在萧重寒逐渐不耐烦的视线中,太后声音逐渐变小直至消失。

算盘打得可真响。

“朕怎么记得太后方才不是这么说的。”

原来她也知道二十板子会落下病根,刚才说三十板子时可是眼睛都不眨一下呢。

太后目光闪躲了一瞬,张了张嘴却还没想好说辞解释。

萧重寒忽然失去了兴致,神色漠然地扫了她一眼,视线落在冷得打哆嗦的萧嫣身上。

“太后说算了便算了吧,虽说是三皇妹有错在先,但念她落水受惊,此事不再追究,日后也莫要再提。”

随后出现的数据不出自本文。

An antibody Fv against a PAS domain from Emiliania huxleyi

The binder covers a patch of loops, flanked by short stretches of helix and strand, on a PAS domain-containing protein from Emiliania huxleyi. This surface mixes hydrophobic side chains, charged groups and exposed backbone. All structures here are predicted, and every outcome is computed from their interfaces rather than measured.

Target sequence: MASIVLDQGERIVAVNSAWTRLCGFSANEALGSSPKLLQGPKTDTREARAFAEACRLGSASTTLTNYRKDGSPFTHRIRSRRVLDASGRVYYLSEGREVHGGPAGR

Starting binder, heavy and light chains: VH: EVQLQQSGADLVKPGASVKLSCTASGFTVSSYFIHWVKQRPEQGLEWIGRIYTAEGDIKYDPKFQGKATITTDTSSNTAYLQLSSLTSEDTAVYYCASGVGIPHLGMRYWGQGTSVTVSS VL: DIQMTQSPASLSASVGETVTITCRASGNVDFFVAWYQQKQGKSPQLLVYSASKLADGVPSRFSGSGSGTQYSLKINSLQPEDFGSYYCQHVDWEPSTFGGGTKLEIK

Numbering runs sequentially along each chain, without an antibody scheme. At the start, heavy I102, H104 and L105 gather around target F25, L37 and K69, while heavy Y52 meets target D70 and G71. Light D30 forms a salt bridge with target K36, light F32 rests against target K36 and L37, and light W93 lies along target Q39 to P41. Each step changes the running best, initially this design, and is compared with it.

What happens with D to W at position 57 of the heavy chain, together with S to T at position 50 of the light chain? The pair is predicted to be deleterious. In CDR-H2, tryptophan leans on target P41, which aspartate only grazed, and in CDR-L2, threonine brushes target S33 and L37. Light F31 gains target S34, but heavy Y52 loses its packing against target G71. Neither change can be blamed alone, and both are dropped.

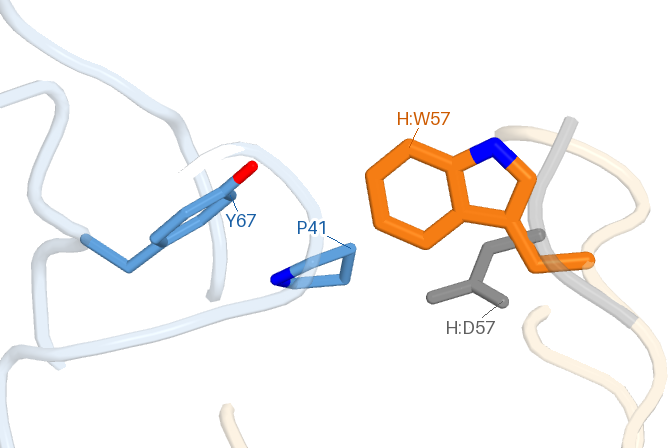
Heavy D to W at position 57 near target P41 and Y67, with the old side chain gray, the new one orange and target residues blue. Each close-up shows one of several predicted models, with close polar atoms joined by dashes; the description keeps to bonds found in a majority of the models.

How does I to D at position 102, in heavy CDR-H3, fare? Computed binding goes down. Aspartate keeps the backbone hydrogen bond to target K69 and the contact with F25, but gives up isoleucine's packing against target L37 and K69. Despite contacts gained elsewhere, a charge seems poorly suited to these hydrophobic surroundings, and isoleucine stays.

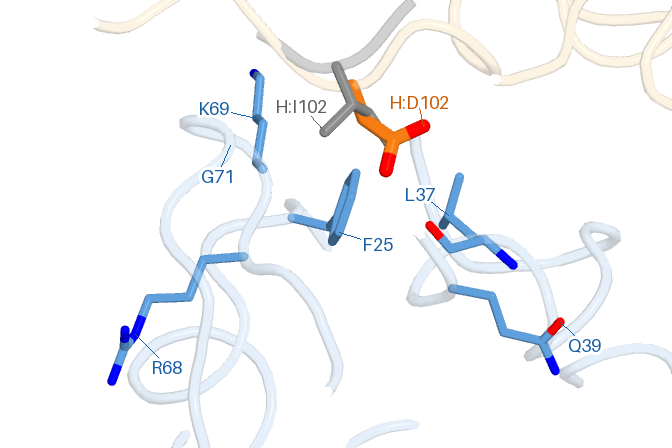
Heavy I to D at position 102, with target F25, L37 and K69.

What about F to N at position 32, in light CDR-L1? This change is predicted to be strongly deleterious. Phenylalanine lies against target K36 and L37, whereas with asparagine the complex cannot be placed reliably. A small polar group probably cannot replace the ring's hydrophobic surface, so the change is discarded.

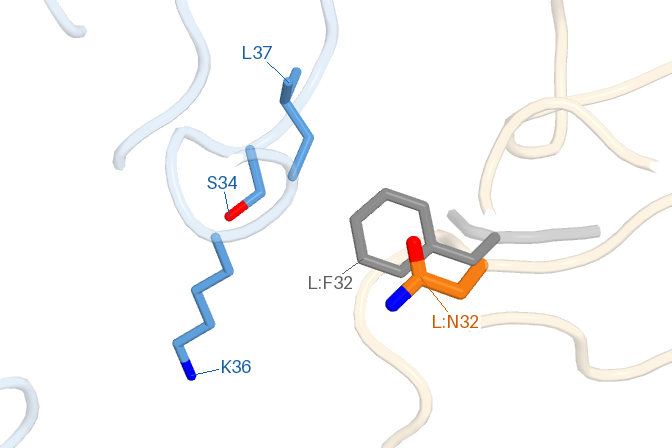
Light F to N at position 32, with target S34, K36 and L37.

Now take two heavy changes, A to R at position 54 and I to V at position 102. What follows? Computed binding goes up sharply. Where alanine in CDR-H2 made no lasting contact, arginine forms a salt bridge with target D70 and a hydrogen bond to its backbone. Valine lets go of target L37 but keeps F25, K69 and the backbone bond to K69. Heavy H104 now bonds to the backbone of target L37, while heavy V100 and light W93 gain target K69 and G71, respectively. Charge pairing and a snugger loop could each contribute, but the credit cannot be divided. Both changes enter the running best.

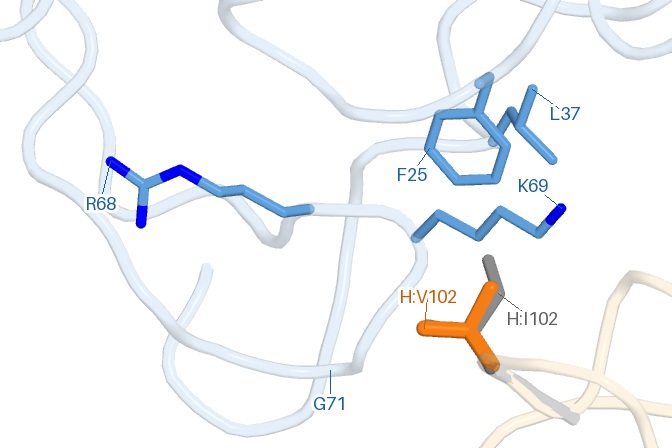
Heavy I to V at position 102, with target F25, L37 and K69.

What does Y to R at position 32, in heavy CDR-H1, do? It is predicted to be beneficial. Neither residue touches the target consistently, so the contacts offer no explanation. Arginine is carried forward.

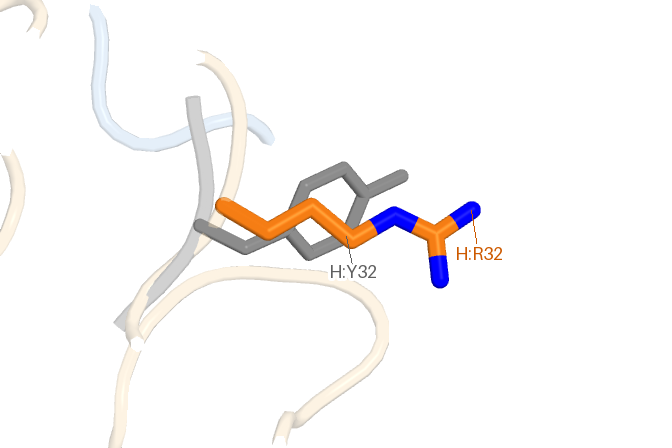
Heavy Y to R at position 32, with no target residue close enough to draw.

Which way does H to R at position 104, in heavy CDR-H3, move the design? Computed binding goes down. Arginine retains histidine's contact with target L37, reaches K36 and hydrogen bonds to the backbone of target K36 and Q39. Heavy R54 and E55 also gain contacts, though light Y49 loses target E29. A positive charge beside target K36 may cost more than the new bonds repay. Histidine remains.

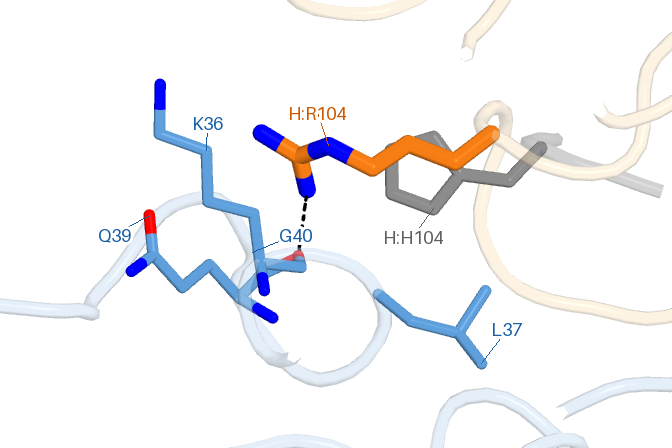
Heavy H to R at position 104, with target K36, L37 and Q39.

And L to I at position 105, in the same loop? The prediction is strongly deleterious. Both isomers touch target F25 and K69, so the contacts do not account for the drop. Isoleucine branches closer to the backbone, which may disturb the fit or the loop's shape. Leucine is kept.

他轻飘飘两句话就将这件事揭了过去,话语里对沈瑶瑶地维护之意再明显不过。

沈瑶瑶也没想到他会站在自己这边,抬头看他,眼里一片懵懂,像一只刚出生的小兽惹人怜惜。

可惜萧重寒没有怜香惜玉之情,只是睨了她一眼,抬步转身离开。

这样的态度让人拿不准他对沈瑶瑶是什么想法。

冰凉丝滑的布料从手中滑走,沈瑶瑶愣了一下,连忙追了上去:“皇兄,等等我。”